Quotes and Conundrums


"Modest expression is a beautiful setting to the diamond of talent and genius."

E.H. Chapin


"Life does not cease to be funny when people die any more than it ceases to be serious when people laugh."

George Bernard Shaw


"One is not old until regrets take the place of dreams."

John Barrymore


"Let your soul stand cool and composed before a million universes."

Walt Whitman


"A successful marriage requires falling in love many times, ....always with the same person."

Mignon McLaughlin


"The one thing that unites all human beings, regardless of age, gender, religion, economic status or ethnic background, is that, deep down inside, we ALL believe that we are above average drivers."

Dave Berry


"If Congress can employ money indefinitely to the general welfare, and are the sole and supreme judges of the general welfare, they may take the care of religion into their Own hands; they may appoint teachers in every state, county, and parish, and pay them out of their public treasury; they may take into their own hands the education of children, establishing in like manner schools throughout the Union; they may assume the provision for the poor; they may undertake the regulation of all roads other than post-roads; in short, every thing, from the highest object of state legislation down to the most minute object of police, would be thrown under the power of Congress; for every object I have mentioned would admit of the application of money, and might be called, if Congress pleased, provisions for the general welfare... Were the power of Congress to be established in the latitude contended for, it would subvert the very foundations, and transmute the very nature of the limited government established by the people of America."

James Madison


"Emergency does not create power. Emergency does not increase granted power or remove or diminish the restrictions imposed upon power granted or reserved. The Constitution was adopted in a period of grave emergency. Its grants of power to the federal government and its limitations of the power of the States were determined in the light of emergency, and they are not altered by emergency."

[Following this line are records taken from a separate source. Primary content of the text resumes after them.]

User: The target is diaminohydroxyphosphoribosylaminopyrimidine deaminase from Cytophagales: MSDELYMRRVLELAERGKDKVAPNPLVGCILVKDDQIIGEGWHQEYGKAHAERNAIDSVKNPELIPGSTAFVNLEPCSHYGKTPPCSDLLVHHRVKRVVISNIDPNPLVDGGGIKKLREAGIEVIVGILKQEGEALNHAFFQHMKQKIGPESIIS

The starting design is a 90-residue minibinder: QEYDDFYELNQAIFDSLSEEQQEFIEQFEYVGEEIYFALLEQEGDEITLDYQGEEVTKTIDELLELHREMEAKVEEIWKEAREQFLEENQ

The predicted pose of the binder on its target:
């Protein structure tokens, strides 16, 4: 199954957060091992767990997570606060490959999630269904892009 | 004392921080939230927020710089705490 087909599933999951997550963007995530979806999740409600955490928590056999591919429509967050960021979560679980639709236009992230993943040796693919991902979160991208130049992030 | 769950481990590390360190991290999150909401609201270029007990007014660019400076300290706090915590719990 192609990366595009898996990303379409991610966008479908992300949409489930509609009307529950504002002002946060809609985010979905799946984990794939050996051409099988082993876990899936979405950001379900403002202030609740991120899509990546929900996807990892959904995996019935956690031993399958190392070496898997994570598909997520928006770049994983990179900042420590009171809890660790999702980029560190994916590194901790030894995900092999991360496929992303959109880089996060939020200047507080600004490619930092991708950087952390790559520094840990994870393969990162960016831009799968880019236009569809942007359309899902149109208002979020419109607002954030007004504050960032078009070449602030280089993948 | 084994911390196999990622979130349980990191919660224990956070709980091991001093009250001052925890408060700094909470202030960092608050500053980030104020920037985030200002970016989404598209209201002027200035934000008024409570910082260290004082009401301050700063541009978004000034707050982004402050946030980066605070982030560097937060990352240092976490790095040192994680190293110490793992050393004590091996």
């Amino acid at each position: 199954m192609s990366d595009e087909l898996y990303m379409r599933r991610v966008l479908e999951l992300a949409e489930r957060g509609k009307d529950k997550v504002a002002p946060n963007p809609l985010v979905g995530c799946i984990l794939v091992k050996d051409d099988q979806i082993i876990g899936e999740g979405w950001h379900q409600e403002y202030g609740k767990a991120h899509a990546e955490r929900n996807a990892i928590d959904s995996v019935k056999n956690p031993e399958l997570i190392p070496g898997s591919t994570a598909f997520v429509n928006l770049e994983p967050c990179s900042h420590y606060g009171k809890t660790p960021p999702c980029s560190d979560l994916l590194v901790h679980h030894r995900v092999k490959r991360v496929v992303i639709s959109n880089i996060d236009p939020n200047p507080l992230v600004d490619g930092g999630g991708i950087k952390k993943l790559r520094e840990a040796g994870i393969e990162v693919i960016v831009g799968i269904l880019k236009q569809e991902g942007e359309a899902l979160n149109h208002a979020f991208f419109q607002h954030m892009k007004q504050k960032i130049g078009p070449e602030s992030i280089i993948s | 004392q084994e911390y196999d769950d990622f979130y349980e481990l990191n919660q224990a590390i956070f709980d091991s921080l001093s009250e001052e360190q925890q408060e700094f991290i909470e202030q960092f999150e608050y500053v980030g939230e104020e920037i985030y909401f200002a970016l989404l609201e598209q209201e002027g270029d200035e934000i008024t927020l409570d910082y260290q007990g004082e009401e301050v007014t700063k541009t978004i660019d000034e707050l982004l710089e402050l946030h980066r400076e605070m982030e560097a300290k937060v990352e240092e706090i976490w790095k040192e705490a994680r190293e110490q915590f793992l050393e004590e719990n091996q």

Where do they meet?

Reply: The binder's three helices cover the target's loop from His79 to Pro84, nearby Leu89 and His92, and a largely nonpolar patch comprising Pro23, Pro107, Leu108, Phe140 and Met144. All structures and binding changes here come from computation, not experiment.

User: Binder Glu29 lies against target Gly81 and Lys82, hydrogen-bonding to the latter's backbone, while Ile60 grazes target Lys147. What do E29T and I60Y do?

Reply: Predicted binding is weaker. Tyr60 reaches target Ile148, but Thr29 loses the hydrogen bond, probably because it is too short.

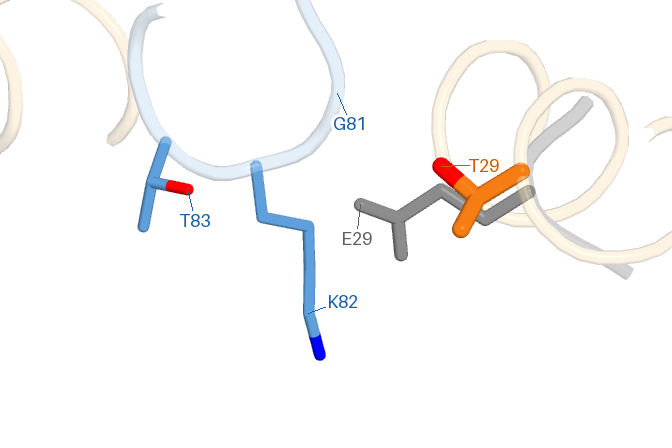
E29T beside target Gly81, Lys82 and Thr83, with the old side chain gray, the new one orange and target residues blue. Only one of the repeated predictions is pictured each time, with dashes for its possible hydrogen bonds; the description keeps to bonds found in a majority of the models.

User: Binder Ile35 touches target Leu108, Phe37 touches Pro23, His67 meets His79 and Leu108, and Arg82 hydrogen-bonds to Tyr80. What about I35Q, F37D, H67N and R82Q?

Justice Charles Evans Hughes


"Because we fear the responsibility for our actions, we have allowed ourselves to develop the mentality of slaves. Contrary to the stirring sentiments of the Declaration of Independence, we now pledge "our Lives, our Fortunes, and our sacred Honor" not to one another for our mutual protection, but to the state, whose actions continue to exploit, despoil, and destroy us."

Butler D. Shaffer


"Some writers have so confounded society with government, as to leave little or no distinction between them; whereas they are not only different, but have different origins. Society is produced by our wants, and government by our wickedness; the former promotes our happiness positively by united our affections, the latter negatively by restraining our vices. The one encourages intercourse, the other creates distinctions. The first is a patron, the last a punisher."

Thomas Paine


"Reason and Ignorance, the opposites of each other, influence the great bulk of mankind. If either of these can be rendered sufficiently extensive in a country, the machinery of Government goes easily on. Reason obeys itself; and Ignorance submits to whatever is dictated to it."

Thomas Paine


"The convoluted wording of legalisms grew up around the necessity to hide from ourselves the violence we intend toward each other. Between depriving a man of one hour from his life and depriving him of his life there exists only a difference of degree. You have done violence to him, consuming his energy."

Frank Herbert


"The contest, for ages, has been to rescue Liberty from the grasp of executive power."

Daniel Webster


"Men in authority will always think that criticism of their policies is dangerous. They will always equate their policies with patriotism, and find criticism subversive."

Henry Steele Commager


"We hang petty thieves and appoint the great ones to public office."

Aesop (550 B.C.)


"Government is actually the worst failure of civilized man. There has never been a really good one, and even those that are most tolerable are arbitrary, cruel, grasping, and unintelligent."

H.L. Mencken


"Every member of society spies on the rest, and it is his duty to inform against them. All are slaves and equal in their slavery... The great thing about it is equality... Slave are bound to be equal."